*** Opening DATA SHOWN ***
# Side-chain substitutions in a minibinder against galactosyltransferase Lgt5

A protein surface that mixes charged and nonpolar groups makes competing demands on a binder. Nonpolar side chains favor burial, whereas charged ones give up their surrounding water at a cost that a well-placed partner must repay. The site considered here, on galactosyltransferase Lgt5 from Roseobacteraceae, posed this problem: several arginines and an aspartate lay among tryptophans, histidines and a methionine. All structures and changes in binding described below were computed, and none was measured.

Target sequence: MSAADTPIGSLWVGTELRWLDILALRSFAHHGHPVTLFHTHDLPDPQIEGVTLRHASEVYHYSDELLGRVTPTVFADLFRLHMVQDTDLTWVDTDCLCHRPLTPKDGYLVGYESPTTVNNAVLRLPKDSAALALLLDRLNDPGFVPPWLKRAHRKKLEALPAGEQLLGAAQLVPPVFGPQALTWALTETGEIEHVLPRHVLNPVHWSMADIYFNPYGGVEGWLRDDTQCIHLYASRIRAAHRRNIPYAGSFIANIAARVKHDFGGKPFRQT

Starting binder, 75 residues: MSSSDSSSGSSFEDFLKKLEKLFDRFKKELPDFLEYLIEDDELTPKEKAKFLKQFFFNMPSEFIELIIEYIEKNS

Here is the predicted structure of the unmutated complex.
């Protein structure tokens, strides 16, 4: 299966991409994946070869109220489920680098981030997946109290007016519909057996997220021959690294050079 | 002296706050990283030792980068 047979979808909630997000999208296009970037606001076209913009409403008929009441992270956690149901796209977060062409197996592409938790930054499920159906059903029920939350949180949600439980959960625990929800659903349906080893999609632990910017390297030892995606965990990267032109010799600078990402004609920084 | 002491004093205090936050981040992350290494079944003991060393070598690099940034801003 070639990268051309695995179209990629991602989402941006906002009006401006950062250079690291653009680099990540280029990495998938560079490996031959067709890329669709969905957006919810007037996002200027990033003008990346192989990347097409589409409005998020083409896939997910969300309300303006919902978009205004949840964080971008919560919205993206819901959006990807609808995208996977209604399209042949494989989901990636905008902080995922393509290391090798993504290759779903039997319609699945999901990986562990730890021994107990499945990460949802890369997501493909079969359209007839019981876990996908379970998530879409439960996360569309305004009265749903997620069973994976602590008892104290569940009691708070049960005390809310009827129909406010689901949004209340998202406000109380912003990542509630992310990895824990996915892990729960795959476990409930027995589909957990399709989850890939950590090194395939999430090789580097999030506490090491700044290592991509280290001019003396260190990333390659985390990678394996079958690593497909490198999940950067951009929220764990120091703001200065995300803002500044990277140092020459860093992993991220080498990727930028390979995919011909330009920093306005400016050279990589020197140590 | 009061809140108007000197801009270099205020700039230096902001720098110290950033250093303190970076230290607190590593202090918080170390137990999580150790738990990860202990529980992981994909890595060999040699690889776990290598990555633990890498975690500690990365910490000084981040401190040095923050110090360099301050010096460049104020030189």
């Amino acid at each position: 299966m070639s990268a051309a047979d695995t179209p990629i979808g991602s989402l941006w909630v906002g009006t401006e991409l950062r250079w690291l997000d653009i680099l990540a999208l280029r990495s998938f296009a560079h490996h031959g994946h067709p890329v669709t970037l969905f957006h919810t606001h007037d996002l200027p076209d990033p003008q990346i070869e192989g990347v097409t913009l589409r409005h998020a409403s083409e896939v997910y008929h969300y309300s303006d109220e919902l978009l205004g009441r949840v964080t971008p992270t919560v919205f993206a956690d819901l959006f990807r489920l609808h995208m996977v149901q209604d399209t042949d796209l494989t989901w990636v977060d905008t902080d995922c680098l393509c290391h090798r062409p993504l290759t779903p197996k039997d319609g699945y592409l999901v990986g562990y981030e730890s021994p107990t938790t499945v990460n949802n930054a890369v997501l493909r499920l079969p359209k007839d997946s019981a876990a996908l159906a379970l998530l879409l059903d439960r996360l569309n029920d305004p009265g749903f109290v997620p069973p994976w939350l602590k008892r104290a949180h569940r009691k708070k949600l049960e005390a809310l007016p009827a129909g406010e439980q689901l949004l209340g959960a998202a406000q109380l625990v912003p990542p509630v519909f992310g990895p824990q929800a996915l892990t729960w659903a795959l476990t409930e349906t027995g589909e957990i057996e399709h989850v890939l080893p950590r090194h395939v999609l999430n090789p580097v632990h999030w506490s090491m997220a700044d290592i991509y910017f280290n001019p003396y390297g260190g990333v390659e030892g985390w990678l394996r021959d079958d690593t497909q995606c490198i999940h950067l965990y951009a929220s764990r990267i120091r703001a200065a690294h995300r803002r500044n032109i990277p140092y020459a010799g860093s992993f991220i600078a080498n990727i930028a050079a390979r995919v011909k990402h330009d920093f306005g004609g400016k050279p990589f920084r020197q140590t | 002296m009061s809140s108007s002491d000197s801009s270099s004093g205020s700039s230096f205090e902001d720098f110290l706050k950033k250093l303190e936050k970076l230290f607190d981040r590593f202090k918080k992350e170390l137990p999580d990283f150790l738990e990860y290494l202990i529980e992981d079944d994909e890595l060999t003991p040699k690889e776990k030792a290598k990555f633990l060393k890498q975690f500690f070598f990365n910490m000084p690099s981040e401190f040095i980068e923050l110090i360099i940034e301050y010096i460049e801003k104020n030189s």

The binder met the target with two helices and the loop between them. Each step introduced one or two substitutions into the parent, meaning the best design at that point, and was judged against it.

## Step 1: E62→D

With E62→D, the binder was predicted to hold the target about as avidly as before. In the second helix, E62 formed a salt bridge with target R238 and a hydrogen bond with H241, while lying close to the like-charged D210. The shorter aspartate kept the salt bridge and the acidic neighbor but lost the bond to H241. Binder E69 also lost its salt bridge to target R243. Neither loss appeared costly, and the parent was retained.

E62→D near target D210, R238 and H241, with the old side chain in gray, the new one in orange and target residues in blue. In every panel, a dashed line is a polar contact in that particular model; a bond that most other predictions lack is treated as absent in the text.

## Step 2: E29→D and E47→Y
*** Closing DATA SHOWN ***
*** Opening DATA SHOWN ***
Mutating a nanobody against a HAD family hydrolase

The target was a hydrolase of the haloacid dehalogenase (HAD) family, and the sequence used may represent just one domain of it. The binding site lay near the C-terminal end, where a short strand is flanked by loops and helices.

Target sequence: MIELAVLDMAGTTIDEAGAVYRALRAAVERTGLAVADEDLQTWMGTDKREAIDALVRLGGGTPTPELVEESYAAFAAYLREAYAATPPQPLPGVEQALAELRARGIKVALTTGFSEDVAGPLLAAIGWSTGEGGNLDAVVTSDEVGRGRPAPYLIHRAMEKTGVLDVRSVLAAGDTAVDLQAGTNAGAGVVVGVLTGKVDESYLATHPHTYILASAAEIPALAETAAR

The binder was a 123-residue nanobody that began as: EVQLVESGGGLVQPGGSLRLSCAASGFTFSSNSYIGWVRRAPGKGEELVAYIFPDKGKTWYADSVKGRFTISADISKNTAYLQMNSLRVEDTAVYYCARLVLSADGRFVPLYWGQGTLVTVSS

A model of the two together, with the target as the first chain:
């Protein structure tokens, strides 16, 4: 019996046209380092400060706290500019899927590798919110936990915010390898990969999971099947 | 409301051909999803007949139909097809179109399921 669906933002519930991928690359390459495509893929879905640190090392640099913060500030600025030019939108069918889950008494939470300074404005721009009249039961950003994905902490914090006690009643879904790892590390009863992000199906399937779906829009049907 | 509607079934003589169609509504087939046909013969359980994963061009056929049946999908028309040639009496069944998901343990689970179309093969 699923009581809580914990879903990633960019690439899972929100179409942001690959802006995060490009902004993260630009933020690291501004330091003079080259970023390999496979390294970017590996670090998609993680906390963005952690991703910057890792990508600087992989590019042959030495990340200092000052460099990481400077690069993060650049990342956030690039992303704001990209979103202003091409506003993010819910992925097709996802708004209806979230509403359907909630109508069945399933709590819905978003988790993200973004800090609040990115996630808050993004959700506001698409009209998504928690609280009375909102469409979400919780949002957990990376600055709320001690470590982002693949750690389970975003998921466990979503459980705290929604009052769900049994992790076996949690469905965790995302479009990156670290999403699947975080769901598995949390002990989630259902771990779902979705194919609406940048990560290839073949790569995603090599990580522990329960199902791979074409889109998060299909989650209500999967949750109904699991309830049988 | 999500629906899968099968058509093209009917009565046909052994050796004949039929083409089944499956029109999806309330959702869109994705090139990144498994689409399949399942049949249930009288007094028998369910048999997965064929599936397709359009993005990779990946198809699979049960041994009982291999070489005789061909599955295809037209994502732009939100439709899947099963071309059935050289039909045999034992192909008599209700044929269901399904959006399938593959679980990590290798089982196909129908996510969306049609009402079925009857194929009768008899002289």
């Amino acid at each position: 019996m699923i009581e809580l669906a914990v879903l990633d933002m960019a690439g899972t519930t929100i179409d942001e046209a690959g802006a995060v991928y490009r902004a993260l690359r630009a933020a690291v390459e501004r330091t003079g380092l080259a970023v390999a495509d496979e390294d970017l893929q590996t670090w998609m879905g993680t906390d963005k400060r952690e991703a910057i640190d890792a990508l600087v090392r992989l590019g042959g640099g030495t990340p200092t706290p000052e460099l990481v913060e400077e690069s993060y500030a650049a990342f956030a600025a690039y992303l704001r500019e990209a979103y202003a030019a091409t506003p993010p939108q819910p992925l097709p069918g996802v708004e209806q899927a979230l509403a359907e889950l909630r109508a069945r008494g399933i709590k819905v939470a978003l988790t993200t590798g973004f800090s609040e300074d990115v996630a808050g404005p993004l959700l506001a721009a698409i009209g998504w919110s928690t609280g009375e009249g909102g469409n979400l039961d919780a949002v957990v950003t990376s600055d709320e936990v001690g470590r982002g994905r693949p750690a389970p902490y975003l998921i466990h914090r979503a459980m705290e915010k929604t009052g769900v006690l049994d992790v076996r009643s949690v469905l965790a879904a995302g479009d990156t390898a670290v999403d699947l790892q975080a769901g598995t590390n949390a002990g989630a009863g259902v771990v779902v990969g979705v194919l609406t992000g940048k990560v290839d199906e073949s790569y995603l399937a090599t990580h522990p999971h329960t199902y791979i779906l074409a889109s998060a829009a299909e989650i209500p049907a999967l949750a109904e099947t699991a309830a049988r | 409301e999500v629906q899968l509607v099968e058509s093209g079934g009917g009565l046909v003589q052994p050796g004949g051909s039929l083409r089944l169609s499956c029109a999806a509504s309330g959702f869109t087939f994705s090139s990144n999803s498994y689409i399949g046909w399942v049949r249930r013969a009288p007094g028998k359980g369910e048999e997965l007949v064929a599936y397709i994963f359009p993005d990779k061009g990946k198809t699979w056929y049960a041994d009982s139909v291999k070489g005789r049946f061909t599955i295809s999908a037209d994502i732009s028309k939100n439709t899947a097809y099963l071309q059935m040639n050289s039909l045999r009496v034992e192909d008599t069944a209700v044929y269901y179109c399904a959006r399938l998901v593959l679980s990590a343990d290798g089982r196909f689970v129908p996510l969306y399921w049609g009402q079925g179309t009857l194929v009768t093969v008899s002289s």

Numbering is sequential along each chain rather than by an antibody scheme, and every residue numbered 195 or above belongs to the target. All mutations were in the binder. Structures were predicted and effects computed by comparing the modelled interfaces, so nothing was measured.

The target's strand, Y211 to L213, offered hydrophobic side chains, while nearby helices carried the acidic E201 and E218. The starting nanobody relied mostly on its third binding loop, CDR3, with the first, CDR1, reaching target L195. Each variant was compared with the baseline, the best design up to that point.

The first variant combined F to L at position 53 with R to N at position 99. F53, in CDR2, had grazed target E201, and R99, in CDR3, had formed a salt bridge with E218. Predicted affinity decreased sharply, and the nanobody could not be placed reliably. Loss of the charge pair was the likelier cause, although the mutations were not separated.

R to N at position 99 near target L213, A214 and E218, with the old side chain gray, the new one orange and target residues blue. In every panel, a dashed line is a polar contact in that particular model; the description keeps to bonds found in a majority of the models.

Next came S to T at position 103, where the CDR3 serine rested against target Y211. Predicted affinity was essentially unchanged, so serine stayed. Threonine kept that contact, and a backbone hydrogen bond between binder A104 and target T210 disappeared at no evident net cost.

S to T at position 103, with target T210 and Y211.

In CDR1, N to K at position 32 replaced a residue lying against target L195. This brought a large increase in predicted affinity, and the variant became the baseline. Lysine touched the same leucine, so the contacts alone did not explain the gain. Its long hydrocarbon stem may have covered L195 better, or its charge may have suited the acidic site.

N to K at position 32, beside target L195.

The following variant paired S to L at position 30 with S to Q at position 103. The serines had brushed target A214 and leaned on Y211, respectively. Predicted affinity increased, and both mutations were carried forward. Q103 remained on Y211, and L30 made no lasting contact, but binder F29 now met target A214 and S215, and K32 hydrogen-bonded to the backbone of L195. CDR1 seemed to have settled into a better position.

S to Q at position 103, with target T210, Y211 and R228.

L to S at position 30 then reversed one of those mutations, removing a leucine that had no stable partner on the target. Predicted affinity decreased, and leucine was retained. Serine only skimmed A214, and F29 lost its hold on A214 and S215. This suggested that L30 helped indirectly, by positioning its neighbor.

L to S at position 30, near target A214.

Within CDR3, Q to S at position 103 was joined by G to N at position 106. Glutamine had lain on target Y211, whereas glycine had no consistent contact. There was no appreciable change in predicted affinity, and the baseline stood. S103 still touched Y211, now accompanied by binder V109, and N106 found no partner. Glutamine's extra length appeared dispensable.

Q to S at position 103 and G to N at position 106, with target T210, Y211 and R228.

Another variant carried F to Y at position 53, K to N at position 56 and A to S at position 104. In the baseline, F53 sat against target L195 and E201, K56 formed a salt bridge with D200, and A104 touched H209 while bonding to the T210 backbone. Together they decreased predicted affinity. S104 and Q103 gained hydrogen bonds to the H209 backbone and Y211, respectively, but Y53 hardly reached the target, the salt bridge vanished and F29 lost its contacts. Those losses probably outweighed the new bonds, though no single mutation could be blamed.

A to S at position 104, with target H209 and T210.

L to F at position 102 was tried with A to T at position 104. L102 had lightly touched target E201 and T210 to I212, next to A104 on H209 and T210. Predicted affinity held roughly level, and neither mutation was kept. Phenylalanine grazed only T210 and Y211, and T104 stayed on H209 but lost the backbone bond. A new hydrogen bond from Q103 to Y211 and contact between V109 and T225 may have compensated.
*** Closing DATA SHOWN ***
**ACTION ITEM**
Across the data, how many lines contain the string "hydrolase"? Only the number is wanted.

**RESULT FOR THIS EXERCISE**
2